Payday loans have been the hype for being one of the easiest forms of short-term loans. Known as salary loan or short term unsecured loan. Not only do payday loans provide easy terms for borrowers for a quick loan but also are facilitating the lenders with the quick repayment on their own terms.
Payday loans also work in favour of the people who do not have their credit history established, or have had the misfortune of a bad credit score in past which limited their borrowing options.
An estimate according to the Financial Conduct Authority states that the United Kingdom has 200 payday lenders out of its 50,000 credit firms. The number is growing with time as the payday industry flourishes in the UK. With each passing year, the number of people from various income groups contributing towards the payday industry making it a strong component of country’s financial backbone. With the large number of authentic payday lenders, it has become a flourishing industry over time.
What is the purpose of payday lenders?
Profit is the first and foremost aim of the payday lenders since the interest rates are higher than any other form of short term borrowing, there are some of the rules the UK payday lenders need to keep into consideration:
- To lend money to people who are in financial need for it and are also able to afford the amount they are borrowing (which brings to breaking the basic myths that payday loans are for the unbanked; by all means payday lenders need bank account information).
- The lenders are supposed to give a clear picture of the total cost of the loan within the due term, to the borrowers so not to keep them in dark.
What are the common myths associated with Payday loans?
1- They Are Super Expensive
One of the very common notions associated with payday loans is that they are too expensive and that affordability is a huge question when one is considering payday loans. Also it is said about payday loans that they have escalating interest rates, whereas in reality the loan itself doesn’t last for a long time and is only for a few weeks time.
The interest rates revolve about 15%, but one of the reasons why this myth might have surfaced for some is because of the short time span of repayment which often becomes difficult for many individuals especially in case of an unexpected expense arising which might require you to delay payments or make arrangements with difficulty. Rolling over the debt could definitely make it look extremely expensive and may generate the idea of being an unaffordable choice for some.
2- The Debt Is A Never Ending Cycle
One of the most common myths associated with payday loans is that there starts a cycle of debt which has no end and it often leads to bankruptcy. The truth is that due to the increased number of roll over chances in various countries and states, people are able to prolong the period of loans, which often leads to relaxation about it. And as a result, the loan period extends with a series of payment defaults etc.
The cycle of debt could be avoided with payments in time and applying for an amount of payday loan in accordance with your own pocket size and the budget so that the repayments are easy and you don’t need more loan to pay off the previous one.
3- Only The Payday Lenders Benefit From The Payday Loans
Payday loans are said to fill the pockets of the payday lenders and it is assumed that those are the only individuals who benefit from the transaction.

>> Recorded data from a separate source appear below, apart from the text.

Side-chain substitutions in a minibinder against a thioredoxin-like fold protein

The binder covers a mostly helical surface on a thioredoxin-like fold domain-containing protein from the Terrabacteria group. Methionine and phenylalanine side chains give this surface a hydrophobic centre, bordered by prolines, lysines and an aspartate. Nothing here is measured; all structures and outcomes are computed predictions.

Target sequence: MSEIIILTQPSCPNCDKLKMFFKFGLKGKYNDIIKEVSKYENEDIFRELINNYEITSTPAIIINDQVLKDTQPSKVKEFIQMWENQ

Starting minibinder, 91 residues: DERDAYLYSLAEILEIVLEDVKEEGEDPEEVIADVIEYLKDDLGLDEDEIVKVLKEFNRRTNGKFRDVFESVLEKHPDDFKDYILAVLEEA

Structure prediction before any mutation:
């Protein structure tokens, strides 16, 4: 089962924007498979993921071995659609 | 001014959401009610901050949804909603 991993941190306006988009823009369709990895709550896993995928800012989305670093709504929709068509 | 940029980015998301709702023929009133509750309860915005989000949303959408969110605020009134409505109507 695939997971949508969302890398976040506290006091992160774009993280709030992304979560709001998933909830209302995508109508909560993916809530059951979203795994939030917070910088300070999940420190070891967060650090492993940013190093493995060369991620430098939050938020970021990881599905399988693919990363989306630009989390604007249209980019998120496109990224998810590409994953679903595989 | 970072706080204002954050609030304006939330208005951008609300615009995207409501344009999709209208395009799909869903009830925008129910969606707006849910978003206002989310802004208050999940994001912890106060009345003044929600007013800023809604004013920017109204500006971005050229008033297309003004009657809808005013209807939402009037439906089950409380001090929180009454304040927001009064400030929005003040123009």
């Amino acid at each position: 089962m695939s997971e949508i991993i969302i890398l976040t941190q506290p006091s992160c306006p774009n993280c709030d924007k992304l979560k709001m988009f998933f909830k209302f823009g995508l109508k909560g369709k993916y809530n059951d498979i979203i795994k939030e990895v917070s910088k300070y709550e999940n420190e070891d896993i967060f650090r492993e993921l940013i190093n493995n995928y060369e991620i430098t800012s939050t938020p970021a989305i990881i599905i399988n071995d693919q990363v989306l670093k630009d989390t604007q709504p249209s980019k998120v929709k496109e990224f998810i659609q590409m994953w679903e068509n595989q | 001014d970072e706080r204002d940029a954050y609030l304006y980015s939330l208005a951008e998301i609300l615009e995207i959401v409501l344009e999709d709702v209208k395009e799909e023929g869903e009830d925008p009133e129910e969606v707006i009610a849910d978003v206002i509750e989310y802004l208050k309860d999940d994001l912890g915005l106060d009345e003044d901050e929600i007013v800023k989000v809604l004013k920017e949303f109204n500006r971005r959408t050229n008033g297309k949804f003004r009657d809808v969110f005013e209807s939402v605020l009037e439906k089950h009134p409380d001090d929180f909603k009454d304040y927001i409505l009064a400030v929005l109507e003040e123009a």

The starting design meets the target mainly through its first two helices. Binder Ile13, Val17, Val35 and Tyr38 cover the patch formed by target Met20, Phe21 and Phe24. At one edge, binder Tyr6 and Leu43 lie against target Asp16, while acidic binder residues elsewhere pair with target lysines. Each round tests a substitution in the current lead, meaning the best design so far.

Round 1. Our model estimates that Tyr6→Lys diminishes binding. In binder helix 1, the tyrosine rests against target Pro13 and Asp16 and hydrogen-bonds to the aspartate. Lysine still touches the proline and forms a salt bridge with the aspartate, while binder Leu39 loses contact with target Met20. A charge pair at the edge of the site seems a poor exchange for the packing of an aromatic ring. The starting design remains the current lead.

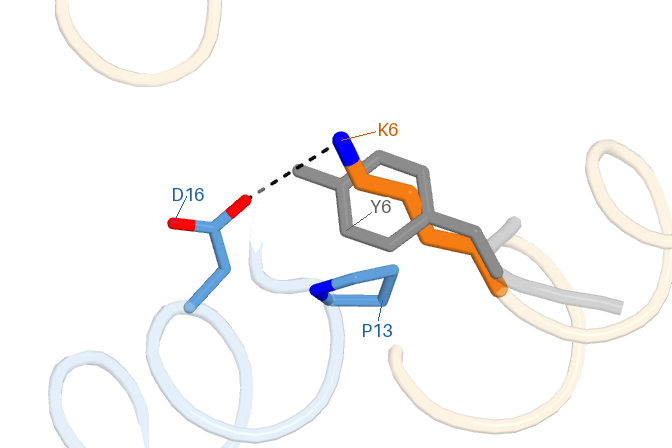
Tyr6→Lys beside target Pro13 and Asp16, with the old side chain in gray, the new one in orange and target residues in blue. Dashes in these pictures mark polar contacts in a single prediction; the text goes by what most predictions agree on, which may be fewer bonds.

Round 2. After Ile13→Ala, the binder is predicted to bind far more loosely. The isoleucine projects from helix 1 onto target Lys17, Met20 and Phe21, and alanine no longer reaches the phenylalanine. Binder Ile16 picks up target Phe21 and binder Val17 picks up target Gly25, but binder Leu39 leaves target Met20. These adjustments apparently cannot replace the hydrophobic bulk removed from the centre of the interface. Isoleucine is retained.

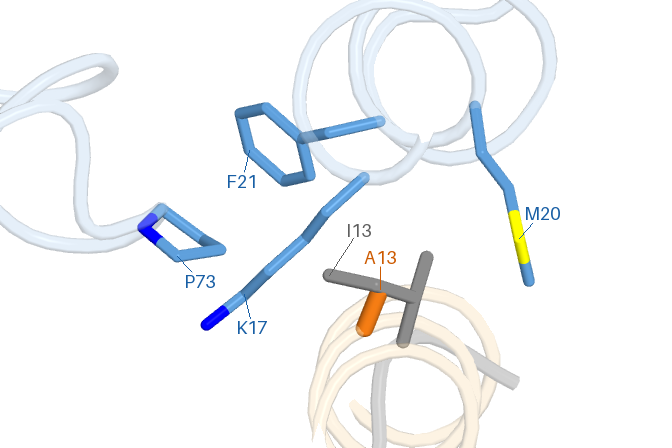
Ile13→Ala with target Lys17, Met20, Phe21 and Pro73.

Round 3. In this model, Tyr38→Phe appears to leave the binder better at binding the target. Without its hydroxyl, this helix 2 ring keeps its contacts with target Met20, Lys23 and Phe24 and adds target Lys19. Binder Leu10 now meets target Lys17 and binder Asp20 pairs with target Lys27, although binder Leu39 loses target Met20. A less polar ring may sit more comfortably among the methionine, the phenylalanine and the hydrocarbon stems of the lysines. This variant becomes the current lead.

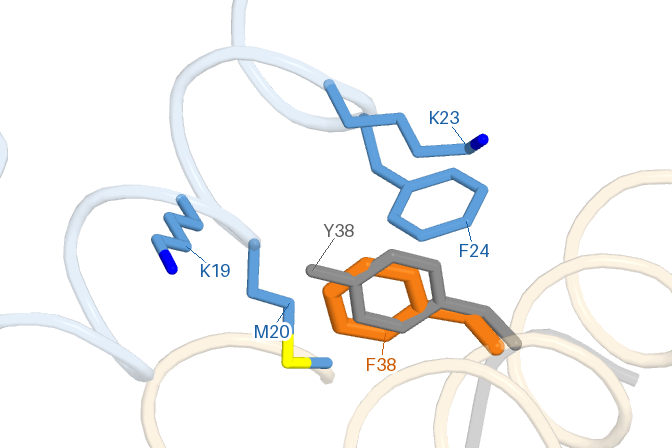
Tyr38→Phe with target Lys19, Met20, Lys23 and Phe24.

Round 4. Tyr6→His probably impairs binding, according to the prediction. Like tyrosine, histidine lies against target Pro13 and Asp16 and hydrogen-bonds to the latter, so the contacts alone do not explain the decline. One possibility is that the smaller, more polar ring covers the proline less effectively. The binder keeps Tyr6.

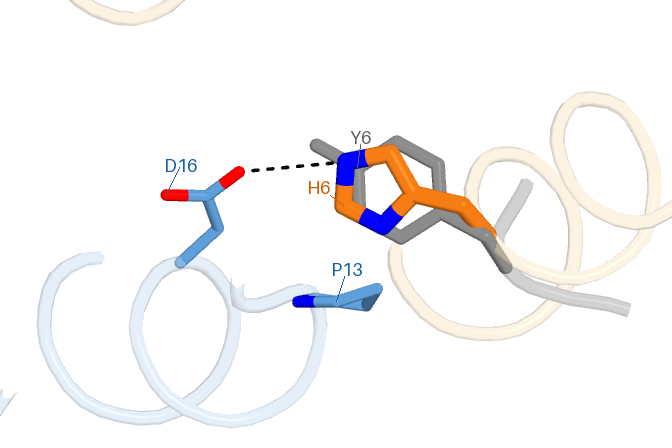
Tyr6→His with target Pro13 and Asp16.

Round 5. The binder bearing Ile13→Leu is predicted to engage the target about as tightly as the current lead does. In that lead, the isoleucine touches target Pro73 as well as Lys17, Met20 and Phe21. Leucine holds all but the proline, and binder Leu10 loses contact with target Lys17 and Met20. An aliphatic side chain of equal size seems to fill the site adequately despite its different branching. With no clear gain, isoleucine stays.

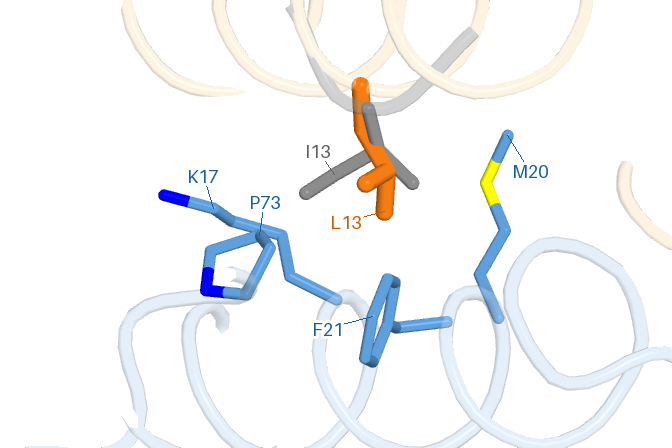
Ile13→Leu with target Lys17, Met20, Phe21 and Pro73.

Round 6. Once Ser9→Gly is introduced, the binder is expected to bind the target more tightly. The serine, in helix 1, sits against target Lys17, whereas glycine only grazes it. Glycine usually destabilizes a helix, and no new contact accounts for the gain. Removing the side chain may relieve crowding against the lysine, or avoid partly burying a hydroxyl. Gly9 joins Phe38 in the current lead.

The truth is that both the lender and the borrower benefit from the payday loans. The former one gains by getting a loan on an urgent basis, without the time and analysis of one’s credit history and biases against bad credit records. The later wins because of interest earnings of course. Also, since there is no hassle of collateral as there is none for credit check, getting money when required is one huge benefit in itself which the borrower enjoys.
4- A Payday Loan Has To Be The Last Resort
It is often believed that after all the options of borrowing have been exhausted, payday loans should get a chance to be considered. The only legitimate reason that seems to be the backbone of this myth could be the fact that it could be an expensive choice compared to others. However, that surely does not mean one should not make it a priority to consider when thinking of options to borrow money as this one proves to be an easy short term choice.
5- There Is Deliberate Avoidance Of Rules And Regulations
This is such prevalent a myth that it is doubted if ever called one. The truth is, the payday lending is promoted by government and related authorities and receives strong support to keep the functions going. However, the amount of rules and laws concerning the payment schedules and interest etc. are relaxed in comparison to other forms of lending and that is for the payday lenders to stay in business.
The short-term loan on easy terms is the unique selling preposition of the payday loans. The loan process does not dig deep into the credit score and history of the borrowers and provides loan without much of formalities. And for that matter, it is essential for it to have limited number of rules to follow so to stay in business.
The option of payday loans is a very convenient one for the consumers and the growing inclination towards it of people from various income groups, in different times o the year and for various reasons, shows the immense popularity it is gaining. And for one to grab the essence and concept of payday loans, it is important to debunk the myths and learn about it for what it is to avail the benefits of the payday loans.